_TASK:_ List each line of the data that holds the string "than", please.

--------------------------------

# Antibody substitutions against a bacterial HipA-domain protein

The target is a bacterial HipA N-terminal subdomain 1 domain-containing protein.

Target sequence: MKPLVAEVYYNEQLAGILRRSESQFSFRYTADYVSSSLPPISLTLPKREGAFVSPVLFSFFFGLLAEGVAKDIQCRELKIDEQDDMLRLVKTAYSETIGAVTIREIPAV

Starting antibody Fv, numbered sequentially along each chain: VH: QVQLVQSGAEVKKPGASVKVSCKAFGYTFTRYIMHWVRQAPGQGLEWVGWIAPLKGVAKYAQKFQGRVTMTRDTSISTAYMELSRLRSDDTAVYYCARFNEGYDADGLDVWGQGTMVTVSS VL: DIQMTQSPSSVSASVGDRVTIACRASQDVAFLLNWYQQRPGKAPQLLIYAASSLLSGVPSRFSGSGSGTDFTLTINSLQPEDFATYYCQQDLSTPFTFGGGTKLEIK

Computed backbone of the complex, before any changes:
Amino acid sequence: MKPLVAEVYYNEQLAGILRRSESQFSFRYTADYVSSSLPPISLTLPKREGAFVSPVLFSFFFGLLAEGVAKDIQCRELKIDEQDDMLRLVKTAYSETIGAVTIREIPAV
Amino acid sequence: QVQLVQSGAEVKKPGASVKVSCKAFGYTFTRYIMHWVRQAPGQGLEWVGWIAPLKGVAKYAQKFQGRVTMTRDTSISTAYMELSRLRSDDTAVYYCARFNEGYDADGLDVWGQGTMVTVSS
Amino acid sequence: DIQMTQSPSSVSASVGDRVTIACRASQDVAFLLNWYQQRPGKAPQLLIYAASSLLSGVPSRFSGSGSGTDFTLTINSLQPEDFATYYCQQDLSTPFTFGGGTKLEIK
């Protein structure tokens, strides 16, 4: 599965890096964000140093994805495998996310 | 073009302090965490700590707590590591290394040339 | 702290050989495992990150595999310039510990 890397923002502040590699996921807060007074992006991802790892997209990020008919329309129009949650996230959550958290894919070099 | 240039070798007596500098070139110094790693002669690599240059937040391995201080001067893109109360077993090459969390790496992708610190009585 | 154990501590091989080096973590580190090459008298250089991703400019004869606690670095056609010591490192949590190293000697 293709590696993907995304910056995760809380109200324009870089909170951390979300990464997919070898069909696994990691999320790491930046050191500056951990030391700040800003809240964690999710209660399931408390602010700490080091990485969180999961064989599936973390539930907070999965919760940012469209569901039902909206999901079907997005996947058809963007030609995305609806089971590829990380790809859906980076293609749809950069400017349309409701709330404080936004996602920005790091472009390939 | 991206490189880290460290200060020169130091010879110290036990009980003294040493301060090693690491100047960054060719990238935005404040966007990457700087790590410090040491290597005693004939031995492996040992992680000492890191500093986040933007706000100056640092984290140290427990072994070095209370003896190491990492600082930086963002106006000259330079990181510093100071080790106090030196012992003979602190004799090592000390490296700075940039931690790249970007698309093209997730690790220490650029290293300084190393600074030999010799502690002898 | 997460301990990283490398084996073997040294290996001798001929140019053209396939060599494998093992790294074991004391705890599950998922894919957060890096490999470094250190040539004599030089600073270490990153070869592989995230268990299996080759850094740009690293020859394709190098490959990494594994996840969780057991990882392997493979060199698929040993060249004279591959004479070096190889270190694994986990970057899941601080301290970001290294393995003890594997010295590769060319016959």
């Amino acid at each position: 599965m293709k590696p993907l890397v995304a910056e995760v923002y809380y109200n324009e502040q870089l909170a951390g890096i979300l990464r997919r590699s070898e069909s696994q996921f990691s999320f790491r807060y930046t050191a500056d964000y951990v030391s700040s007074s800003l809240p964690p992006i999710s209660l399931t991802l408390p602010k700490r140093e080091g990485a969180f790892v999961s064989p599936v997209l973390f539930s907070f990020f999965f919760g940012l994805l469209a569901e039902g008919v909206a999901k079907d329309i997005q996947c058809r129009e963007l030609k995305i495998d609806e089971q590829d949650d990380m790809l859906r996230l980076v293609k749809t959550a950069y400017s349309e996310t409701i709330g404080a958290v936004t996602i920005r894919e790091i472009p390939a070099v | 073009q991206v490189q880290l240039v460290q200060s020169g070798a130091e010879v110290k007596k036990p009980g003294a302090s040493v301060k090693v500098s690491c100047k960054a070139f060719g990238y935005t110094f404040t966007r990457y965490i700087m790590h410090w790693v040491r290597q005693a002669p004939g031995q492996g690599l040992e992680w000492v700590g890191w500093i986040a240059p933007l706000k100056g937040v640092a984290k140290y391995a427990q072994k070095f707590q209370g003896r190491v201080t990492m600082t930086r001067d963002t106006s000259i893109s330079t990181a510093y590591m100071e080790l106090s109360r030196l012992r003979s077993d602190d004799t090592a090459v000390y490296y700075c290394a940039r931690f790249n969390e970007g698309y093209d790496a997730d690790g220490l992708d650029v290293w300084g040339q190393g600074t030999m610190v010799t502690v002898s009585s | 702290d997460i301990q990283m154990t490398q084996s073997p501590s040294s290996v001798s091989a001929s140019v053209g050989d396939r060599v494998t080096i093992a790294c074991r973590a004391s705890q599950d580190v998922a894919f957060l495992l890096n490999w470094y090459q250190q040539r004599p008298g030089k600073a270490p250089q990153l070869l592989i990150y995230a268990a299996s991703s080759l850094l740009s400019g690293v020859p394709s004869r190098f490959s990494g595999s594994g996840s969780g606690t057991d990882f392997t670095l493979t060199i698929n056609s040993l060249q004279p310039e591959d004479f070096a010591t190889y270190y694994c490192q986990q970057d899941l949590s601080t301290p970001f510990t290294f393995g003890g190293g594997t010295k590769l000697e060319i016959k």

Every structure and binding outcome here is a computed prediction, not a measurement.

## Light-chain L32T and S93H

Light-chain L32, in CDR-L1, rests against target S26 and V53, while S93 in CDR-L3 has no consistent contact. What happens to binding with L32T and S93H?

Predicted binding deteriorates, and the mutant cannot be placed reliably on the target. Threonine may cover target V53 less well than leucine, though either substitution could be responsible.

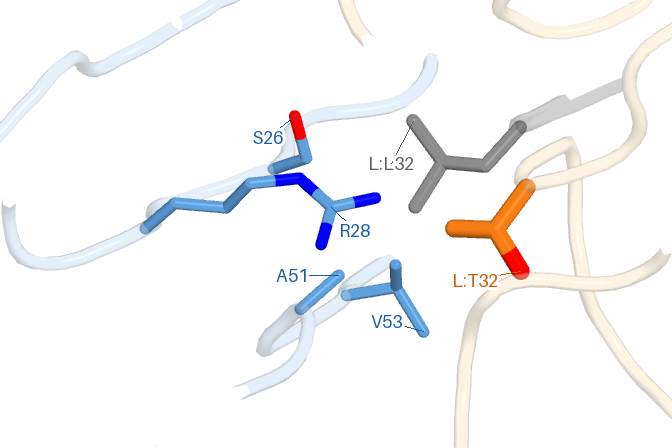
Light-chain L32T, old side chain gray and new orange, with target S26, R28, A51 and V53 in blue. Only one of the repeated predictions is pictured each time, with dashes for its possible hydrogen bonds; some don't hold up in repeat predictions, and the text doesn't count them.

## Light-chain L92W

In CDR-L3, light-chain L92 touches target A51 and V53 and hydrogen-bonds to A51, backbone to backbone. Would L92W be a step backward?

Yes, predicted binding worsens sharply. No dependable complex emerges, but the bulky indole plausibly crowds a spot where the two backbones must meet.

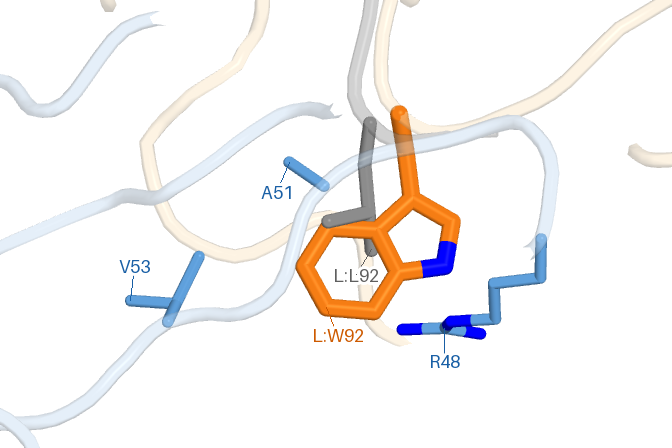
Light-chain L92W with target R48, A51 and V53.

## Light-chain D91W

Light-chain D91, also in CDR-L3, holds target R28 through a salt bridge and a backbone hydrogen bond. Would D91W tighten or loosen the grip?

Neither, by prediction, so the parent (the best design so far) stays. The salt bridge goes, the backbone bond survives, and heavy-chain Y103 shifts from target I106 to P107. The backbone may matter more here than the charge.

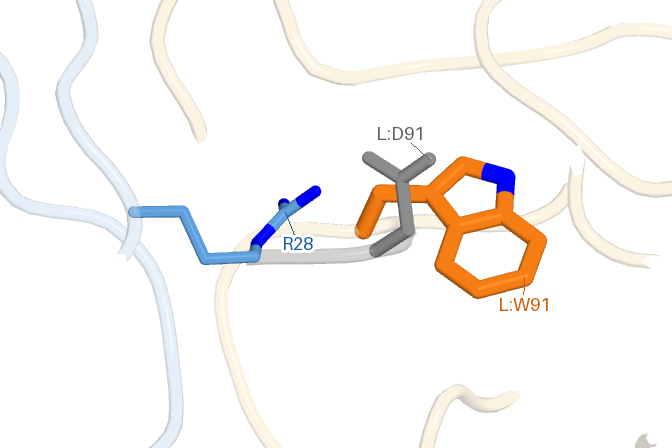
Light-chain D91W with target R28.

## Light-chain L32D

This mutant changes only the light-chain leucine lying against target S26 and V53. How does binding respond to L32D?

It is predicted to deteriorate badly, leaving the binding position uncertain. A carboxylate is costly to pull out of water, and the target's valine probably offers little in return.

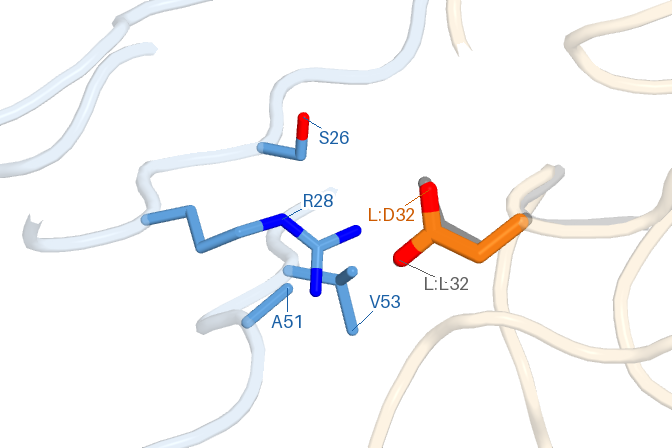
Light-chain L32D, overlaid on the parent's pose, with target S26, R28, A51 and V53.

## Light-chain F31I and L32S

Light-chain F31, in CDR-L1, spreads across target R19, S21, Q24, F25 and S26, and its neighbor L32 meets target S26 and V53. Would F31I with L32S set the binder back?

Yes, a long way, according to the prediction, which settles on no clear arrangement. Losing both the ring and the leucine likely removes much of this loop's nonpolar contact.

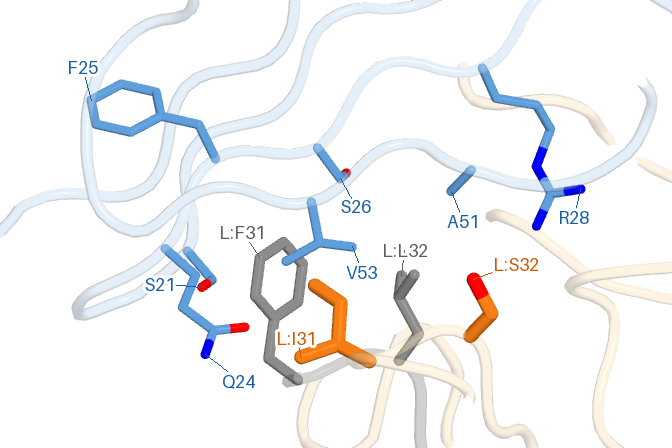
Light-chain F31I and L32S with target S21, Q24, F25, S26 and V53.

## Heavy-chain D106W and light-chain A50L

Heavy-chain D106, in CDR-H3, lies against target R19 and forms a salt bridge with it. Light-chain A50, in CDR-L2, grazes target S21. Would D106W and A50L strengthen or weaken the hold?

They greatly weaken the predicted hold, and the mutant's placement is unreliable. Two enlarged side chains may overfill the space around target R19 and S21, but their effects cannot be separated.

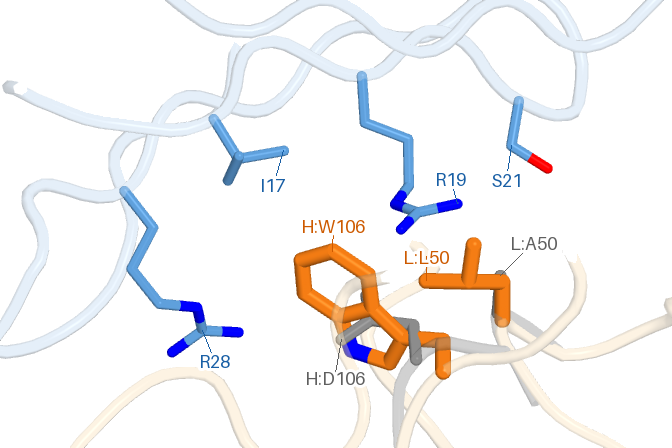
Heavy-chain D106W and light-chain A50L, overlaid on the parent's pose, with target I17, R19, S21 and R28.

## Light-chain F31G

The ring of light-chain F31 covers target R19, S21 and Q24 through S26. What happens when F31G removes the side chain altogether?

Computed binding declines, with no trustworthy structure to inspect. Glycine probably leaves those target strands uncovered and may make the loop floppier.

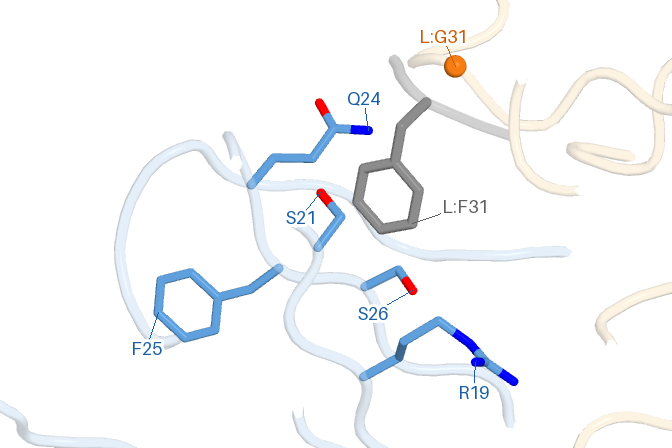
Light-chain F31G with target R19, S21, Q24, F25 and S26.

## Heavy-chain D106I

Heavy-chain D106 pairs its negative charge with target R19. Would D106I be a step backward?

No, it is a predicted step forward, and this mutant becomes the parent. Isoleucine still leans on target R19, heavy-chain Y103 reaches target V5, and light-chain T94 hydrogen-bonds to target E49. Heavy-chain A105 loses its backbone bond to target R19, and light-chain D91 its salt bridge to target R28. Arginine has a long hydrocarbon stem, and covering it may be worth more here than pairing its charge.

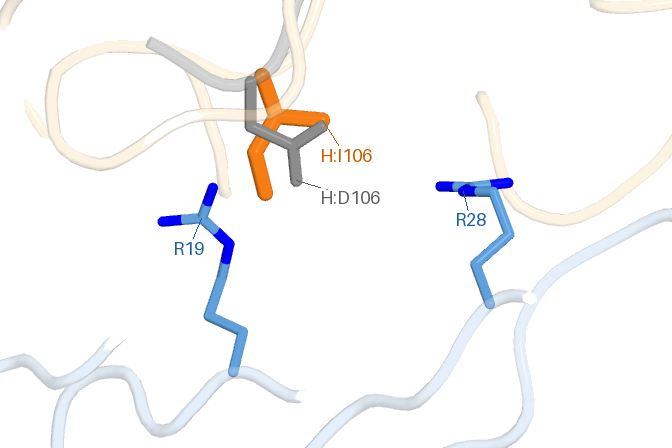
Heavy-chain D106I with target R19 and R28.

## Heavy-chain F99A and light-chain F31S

--------------------------------

_EXERCISE ANSWER:_
Predicted binding deteriorates, and the mutant cannot be placed reliably on the target. Threonine may cover target V53 less well than leucine, though either substitution could be responsible.
Neither, by prediction, so the parent (the best design so far) stays. The salt bridge goes, the backbone bond survives, and heavy-chain Y103 shifts from target I106 to P107. The backbone may matter more here than the charge.
No, it is a predicted step forward, and this mutant becomes the parent. Isoleucine still leans on target R19, heavy-chain Y103 reaches target V5, and light-chain T94 hydrogen-bonds to target E49. Heavy-chain A105 loses its backbone bond to target R19, and light-chain D91 its salt bridge to target R28. Arginine has a long hydrocarbon stem, and covering it may be worth more here than pairing its charge.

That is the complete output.